Greece has illustrated how state capture of just one EU Member State has implications on all of us – not least when EU foreign policy decisions are made by unanimity. But Greece is far from alone; China continues to court central and eastern Europe through its 17+1 initiative. So far it has produced little tangible investment, but this could easily change if Beijing is the only player offering cash-strapped countries a lifeline. Already in some Balkan states and Ukraine we see China moving in with strategic investments. This includes a Chinese firm upgrading a port near Ukraine’s Odessa and a Chinese state-owned firm seeking to purchase aerospace company Motor Sich. In the Western Balkans, Chinese firms are engaged in major infrastructure projects such as an important bridge in Croatia and a highway in Montenegro which increased that country’s debt by 17 percent.

As a Nordic free trader, government action to protect against investment and acquisitions does not sit easily with me. However, this is not a question of free trade, but fairness. China acts like a benevolent global actor but denies Western businesses and investors reciprocal equal access to its markets. In 2016 alone, China’s foreign direct investment in Europe increase 77 % compared to 2015, yet European investments in China decreased by 25 percent, with investors complaining of increased obfuscation. And Chinese businesses are often state-backed and financed – tilting the playing field in a way that would never be accepted in the rest of the free world.

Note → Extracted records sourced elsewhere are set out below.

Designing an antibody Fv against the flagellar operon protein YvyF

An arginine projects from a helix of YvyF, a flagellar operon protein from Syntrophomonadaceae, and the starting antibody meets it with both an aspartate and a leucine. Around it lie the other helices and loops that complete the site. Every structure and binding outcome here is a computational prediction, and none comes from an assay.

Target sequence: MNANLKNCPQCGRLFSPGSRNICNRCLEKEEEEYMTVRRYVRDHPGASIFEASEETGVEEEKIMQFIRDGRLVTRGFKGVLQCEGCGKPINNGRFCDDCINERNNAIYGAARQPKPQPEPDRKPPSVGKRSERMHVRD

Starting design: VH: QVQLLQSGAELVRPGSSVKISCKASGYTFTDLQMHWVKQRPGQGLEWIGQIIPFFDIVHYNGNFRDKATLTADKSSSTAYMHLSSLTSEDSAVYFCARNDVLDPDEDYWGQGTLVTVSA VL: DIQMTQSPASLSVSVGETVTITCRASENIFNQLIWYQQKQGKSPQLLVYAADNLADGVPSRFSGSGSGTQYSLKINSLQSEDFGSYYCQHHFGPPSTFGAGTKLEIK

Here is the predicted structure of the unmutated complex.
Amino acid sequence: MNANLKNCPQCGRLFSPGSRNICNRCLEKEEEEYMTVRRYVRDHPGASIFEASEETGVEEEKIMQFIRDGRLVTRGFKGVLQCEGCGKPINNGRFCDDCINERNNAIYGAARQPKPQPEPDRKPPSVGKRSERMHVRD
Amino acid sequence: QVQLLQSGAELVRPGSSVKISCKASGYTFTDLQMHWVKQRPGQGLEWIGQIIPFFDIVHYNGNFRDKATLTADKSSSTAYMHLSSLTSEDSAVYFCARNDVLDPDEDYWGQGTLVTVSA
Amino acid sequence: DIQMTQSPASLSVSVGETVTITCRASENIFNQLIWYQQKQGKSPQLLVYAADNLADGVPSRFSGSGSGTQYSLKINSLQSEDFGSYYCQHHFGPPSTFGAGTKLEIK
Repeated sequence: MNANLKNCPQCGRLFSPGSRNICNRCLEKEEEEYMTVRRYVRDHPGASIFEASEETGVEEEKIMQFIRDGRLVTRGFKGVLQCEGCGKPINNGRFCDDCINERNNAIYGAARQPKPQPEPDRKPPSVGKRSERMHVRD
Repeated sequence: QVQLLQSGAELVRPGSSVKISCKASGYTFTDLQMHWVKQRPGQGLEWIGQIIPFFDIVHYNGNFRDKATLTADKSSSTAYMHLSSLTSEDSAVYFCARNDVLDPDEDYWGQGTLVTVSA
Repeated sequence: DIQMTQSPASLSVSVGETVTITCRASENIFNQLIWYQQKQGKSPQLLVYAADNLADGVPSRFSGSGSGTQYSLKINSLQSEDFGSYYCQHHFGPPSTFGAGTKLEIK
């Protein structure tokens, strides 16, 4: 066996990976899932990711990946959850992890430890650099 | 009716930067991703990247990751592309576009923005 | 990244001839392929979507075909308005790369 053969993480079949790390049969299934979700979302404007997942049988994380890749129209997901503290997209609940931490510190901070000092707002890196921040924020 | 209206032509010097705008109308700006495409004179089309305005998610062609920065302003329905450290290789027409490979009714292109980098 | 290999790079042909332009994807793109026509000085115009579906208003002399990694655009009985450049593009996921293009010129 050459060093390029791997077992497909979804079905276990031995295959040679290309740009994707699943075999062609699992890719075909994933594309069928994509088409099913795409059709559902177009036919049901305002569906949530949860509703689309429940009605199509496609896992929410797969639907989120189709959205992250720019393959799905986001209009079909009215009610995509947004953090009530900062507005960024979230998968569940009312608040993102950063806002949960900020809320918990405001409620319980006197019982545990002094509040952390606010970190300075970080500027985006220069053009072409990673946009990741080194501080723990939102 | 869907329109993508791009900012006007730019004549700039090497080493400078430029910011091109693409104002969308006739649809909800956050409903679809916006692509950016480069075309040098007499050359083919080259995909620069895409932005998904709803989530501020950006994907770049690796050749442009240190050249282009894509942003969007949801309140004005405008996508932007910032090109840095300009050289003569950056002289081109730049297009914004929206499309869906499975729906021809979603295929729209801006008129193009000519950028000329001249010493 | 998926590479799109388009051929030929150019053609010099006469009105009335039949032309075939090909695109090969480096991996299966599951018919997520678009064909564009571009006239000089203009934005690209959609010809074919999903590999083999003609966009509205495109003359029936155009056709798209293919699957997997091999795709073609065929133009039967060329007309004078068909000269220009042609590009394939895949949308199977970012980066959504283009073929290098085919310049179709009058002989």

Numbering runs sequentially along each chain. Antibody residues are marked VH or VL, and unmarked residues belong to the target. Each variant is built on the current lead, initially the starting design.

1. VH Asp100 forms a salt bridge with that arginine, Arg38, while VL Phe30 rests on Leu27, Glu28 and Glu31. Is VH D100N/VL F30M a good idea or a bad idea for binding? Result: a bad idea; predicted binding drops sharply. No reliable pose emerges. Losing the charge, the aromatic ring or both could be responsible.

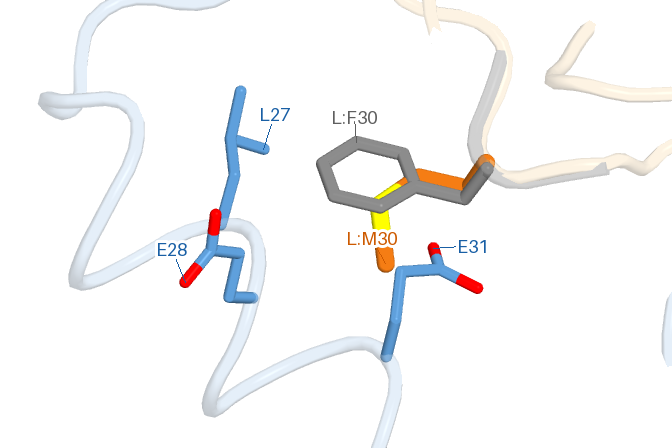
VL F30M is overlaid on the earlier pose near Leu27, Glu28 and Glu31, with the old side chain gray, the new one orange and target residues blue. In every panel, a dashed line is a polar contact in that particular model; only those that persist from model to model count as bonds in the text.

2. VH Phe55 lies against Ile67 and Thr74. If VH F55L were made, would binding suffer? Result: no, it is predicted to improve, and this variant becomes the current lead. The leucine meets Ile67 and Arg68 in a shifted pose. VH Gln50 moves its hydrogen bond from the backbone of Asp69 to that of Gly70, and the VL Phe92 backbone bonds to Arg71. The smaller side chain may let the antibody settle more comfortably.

Autocrats and dictatorships are skilled at turning our open, liberal societies into our achilees heel. I know how, in the middle of a crisis situation, leaders lack the bandwidth to think past the immediate. The earth is being reshaped by the hour and we will all have to live with the long-term consequences. That is why it is imperative that Europe takes steps now to prevent the West from sleepwalking into the economic yolk of a Communist dictatorship.